BillIf you like the new moniker of “Arrowcreek” that replaced our favored old Zolezzi Lane intersection on South Virginia Street, or if you’re comfortable with renaming “Del Monte Lane” to “Neil Road” to keep it from getting tangled up with the Damonte Ranch off-ramp on the I-580 freeway, then you’re going to love what you’re about to read this morning. (I should say that the Damontes are legends in our valley and that Neil Brooks from Model Dairy is a great friend and an old column reader – the squawk herein is not for those people but of renaming streets whose names were part of our landscape for many years, all to accommodate progress.)
Out a few miles west of town there once was a little roadhouse called Bill & Effie’s – good food, some lodging, diesel fuel – and a beacon for every over-the-road trucker on Highway 40. To access it you turned off the old 40, and later off the new Interstate 80, on Garson Road.

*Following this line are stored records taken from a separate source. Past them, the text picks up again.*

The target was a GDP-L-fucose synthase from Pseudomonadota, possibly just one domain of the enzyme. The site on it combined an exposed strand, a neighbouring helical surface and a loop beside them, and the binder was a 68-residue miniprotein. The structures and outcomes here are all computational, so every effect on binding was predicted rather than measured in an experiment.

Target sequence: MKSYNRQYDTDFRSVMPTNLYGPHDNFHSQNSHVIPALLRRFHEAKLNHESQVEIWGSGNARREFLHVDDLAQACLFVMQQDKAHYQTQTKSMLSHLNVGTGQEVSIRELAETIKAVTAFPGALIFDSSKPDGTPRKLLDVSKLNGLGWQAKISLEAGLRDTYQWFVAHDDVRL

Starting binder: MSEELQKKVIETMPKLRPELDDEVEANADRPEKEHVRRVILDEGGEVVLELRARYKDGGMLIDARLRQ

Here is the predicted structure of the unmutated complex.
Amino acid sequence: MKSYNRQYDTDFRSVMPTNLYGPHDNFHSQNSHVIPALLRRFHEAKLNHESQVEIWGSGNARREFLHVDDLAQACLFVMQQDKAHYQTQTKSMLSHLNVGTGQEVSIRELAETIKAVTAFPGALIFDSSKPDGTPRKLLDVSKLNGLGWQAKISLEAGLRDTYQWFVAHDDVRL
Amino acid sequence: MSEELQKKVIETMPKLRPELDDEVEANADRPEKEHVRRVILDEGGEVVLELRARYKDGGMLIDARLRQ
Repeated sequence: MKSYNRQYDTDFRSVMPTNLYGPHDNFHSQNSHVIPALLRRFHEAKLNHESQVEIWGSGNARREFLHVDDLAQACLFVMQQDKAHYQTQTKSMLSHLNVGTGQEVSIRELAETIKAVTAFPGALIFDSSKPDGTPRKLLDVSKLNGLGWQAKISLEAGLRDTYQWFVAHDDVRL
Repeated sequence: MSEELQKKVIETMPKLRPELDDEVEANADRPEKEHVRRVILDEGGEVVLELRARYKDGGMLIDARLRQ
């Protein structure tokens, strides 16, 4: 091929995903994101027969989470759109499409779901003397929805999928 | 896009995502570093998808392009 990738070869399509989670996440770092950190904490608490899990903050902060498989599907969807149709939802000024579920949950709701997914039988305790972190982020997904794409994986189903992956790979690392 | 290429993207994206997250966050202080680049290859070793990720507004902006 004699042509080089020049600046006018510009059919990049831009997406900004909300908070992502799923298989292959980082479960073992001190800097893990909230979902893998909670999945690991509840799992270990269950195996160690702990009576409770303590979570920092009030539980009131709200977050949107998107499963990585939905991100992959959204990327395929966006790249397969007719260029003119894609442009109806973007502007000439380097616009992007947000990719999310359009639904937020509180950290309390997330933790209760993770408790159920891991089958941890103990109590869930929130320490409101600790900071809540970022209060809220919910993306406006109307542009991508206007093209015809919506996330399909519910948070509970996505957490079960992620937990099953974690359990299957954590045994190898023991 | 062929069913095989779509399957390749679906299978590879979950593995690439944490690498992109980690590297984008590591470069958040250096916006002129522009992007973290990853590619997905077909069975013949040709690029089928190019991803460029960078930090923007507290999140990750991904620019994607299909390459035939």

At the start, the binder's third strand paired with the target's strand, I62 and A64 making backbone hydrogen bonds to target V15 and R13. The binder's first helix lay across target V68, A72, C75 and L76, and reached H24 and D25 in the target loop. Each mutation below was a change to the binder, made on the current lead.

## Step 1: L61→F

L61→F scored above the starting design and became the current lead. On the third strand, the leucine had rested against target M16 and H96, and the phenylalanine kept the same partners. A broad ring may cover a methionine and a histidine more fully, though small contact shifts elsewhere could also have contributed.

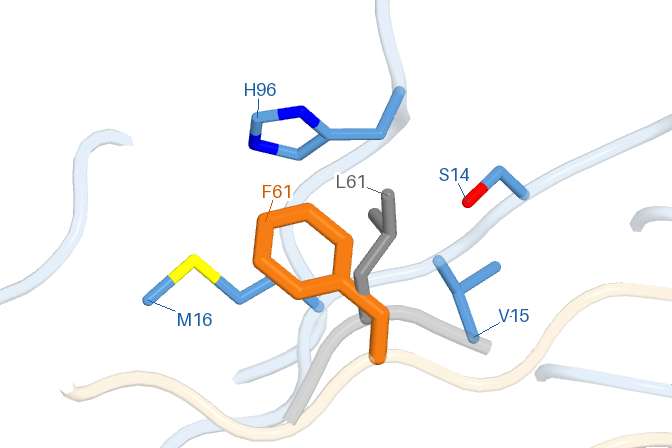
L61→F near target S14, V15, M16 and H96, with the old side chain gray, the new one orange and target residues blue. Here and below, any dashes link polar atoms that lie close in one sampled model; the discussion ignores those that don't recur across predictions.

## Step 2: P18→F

While many thought that Bill and Effie’s last name was Garson, the fact was that the road, later an off-ramp, took its name from Chris and Ruth Garson, two Danes who had ranched the area for many years. Bill & Effie’s would one day become Boomtown in what was originally a modest change-of-name and ownership. As we know, Boomtown grew, and grew into its present size. But the Garson Road designation, happily, remained.
About 15 years ago a name-change request went before the Washoe County Commission, requesting that the off-ramp be designated “Boomtown Road”. The Garson family, who had earlier donated land to NDOT to enhance the road system, appeared at the meeting and a deal was struck to rename the cloverleaf as “Boomtown/Garson Road,” and that bit of our local heritage was able to live on.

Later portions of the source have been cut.